Я остановился под фонарем и прислонился спиной к столбу. В моем кармане был карманный пистолет Дерринджера, который я всегда носил в России с собой. В первый и последний раз в моей жизни я взял его в руку и взвел курок. Сама мысль о том, что мне придется стрелять по стае ребятишек, была ужасна, но с перспективой быть зарезанным я тоже не мог мириться. Я просто стоял и ждал. Вожак стаи приближался. До него или нее — ни по одежде, ни по маленькому личику разобрать пол было невозможно — оставалось не больше десяти футов. Я размышлял, стоит ли выстрелить прямо через карман и отпугнуть его. Но вожак, казалось, совсем и не собирался направляться ко мне. Он или она миновал линию фонарей и побежал следом за повозкой с дровами. Маленькие блестящие глаза были нацелены на дрова. Вся остальная стая пронеслась мимо, задевая меня рукавами своих длинных грязных пальто.
Только когда они добежали до повозки, я понял, что это все значило. В детстве я играл в игру «карточный домик», но я не видел ничего подобного тому, что проделали дети с дровами. В несколько мгновений вся стая исчезла в переулках, при этом каждый уносил столько палок, сколько мог. Возница по-прежнему спал, опираясь на тот оставшийся минимум поленьев, который позволял ему сохранять вертикальное положение.
Много лет спустя мне пришлось проводить беседу с молодым русским, претендовавшим на работу на радиостанции «Голос Америки». Он рассказал, что родом с Кубани и оказался сиротой в силу сочетания обстоятельств: голода, который убил его мать, и высылки, которой подлежал его отец. Я спросил, как ему удалось выжить.
— Я присоединился к шайке беспризорников, — ответил он, — и мы как-то выжили.
— Где это было? — спросил я.
— В Армавире.
Он не помнил, обворовывали ли они этот конкретный воз с дровами. Но признал, что воровали, и много.

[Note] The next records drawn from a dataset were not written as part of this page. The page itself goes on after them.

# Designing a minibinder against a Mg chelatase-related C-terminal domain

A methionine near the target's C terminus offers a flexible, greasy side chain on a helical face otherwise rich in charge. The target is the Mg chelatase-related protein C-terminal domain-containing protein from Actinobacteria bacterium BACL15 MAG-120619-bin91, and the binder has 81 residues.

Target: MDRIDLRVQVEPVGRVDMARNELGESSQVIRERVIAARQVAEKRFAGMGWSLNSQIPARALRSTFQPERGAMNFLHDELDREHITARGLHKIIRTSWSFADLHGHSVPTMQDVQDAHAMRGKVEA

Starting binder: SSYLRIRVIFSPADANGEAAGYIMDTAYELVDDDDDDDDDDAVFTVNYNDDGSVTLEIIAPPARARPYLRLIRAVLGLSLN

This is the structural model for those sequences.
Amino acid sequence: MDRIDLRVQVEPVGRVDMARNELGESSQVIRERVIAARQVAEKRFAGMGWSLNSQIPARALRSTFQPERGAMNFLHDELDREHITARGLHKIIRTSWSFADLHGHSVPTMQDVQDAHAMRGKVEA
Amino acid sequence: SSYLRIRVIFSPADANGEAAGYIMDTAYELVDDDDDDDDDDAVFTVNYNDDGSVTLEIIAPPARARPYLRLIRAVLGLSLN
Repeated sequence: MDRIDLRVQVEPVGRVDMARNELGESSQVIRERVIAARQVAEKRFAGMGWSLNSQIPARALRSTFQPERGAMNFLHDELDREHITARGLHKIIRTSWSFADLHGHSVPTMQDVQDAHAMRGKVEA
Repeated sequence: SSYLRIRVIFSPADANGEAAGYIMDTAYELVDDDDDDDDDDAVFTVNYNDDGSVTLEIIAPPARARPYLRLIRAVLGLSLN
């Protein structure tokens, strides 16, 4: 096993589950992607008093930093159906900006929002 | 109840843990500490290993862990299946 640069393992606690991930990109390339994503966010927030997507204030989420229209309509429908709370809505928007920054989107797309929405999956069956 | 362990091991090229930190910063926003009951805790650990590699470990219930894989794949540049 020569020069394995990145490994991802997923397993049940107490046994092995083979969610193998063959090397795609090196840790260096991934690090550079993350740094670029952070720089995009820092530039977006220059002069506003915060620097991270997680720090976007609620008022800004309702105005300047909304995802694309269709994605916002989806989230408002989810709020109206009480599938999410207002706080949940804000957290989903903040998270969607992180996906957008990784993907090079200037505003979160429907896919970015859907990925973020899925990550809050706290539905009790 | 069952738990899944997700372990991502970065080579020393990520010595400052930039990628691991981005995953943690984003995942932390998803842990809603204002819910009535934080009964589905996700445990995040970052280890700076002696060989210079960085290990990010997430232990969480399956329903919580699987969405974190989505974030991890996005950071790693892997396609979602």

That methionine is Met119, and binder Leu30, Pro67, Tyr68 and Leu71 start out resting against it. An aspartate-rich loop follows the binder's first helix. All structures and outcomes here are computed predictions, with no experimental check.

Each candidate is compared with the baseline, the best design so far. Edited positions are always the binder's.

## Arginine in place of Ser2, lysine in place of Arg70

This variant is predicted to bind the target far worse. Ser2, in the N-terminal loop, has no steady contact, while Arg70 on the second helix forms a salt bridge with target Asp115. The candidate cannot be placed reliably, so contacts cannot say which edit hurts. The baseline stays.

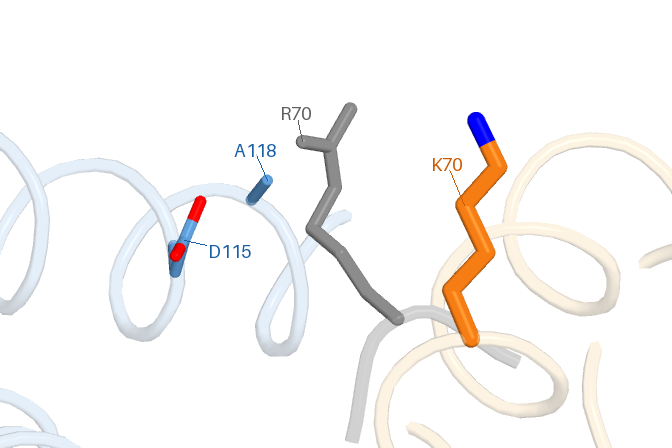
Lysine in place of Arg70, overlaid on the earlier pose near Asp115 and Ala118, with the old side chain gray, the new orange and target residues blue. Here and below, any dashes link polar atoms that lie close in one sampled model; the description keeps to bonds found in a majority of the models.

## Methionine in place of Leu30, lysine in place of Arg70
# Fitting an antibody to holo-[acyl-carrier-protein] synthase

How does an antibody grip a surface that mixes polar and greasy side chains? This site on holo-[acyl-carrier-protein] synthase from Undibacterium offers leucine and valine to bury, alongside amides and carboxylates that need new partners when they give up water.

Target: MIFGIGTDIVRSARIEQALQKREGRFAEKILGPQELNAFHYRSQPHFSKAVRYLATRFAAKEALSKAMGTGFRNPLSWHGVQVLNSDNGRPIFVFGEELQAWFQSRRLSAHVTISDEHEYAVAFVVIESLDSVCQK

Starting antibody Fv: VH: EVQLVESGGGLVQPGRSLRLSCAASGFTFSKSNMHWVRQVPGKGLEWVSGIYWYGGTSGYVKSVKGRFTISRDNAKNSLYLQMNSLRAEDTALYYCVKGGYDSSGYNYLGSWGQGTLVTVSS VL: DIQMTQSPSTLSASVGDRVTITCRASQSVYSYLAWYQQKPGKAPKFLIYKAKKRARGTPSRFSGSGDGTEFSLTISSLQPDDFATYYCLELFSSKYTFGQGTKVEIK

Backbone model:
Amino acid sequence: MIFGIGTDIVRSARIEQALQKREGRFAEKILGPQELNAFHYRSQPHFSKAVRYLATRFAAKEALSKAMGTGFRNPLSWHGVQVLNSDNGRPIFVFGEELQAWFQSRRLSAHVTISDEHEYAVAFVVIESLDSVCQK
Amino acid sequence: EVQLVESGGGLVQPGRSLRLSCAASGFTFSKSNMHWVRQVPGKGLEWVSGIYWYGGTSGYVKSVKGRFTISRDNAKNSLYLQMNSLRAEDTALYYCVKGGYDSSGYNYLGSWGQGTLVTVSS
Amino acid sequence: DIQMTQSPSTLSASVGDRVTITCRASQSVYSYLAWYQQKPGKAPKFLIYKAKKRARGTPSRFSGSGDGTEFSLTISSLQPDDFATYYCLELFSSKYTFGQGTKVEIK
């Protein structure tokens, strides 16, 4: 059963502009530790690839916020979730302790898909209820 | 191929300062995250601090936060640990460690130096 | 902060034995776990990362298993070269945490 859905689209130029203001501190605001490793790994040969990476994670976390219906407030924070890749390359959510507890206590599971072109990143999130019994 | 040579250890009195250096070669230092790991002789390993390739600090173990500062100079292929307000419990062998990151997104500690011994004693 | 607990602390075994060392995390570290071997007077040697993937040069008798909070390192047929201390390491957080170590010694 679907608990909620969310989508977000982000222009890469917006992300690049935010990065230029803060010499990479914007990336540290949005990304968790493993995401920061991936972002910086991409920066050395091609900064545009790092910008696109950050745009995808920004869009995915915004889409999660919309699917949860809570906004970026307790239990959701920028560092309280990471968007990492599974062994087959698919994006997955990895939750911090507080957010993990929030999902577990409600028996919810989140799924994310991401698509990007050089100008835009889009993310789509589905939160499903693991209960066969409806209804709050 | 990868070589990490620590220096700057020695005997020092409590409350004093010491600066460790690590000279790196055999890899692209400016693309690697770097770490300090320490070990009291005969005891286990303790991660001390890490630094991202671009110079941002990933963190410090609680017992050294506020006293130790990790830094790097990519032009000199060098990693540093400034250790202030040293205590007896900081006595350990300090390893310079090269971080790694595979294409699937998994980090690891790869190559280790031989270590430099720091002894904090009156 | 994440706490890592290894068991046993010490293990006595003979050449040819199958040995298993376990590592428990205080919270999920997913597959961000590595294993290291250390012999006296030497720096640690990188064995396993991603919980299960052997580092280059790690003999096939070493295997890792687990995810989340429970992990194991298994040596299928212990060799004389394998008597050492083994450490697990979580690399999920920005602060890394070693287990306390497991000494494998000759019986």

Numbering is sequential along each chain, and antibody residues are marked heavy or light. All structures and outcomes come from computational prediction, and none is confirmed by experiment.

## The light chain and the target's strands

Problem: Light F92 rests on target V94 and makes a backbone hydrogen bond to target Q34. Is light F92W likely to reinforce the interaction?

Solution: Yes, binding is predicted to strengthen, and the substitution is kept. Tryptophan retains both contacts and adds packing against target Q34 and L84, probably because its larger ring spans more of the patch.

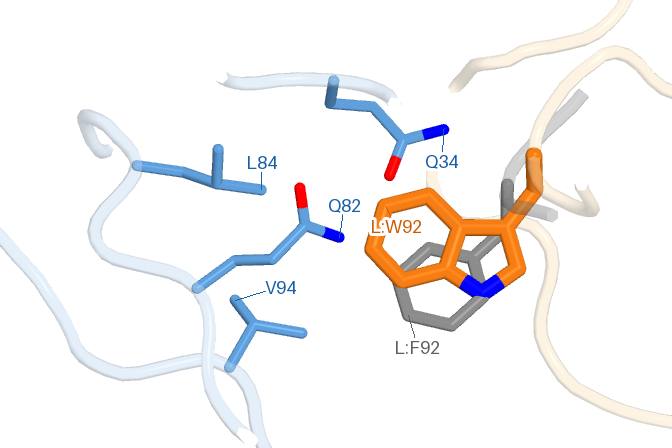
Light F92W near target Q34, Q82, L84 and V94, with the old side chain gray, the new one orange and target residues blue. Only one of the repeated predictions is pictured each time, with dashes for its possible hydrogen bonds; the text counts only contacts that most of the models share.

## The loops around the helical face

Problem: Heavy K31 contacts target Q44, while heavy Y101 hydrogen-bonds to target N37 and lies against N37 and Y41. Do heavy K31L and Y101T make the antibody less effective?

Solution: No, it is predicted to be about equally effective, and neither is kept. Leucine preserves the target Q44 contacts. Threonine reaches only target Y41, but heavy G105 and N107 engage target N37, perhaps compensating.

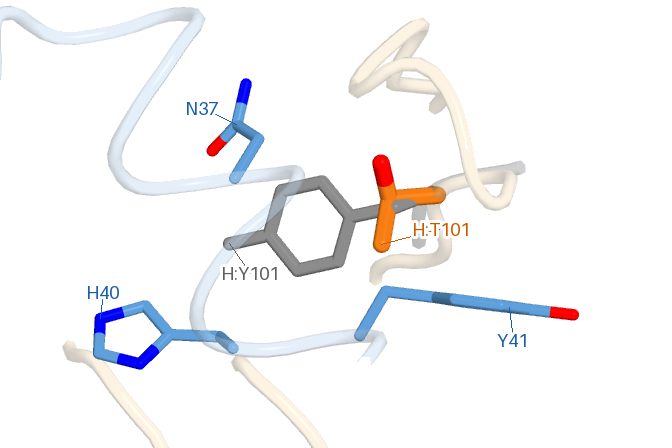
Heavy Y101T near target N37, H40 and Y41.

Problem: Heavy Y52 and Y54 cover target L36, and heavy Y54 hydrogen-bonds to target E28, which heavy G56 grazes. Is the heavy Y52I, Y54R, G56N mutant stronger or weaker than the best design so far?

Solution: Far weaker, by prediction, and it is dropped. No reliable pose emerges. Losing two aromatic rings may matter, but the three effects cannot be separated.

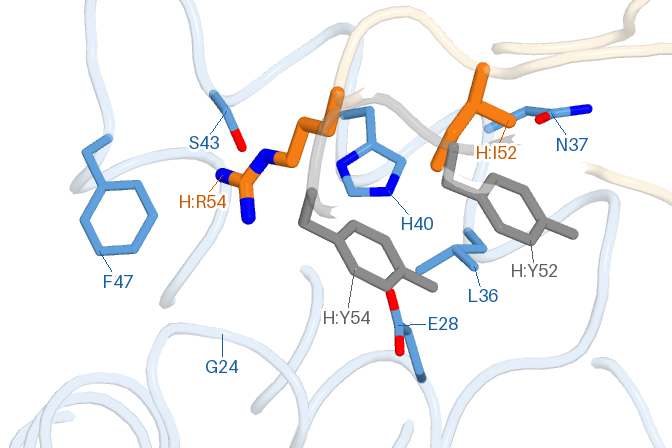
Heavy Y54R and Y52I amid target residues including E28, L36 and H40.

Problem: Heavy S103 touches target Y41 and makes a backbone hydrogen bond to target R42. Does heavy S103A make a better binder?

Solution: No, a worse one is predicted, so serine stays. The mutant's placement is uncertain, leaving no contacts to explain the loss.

Я не смог предоставить ему работу, но он получил другую, еще лучше. Теперь он женат и счастливо обитает на Лонг-Айленде.
В ту ночь в Армавире я спал плохо, даже хуже, чем ожидал. Наутро я сел в поезд на Сочи.
В Сочи было холодно и пасмурно — собственно, о том, что в декабре там именно так и бывает, мне говорили все. Я сел на советский пароход до Батума с остановкой в Поти на несколько часов для выгрузки. В порту стояло несколько иностранных судов, в основном турецких и греческих, загружавших зерно. Я спросил моряка, куда отправляется зерно, которое они грузят.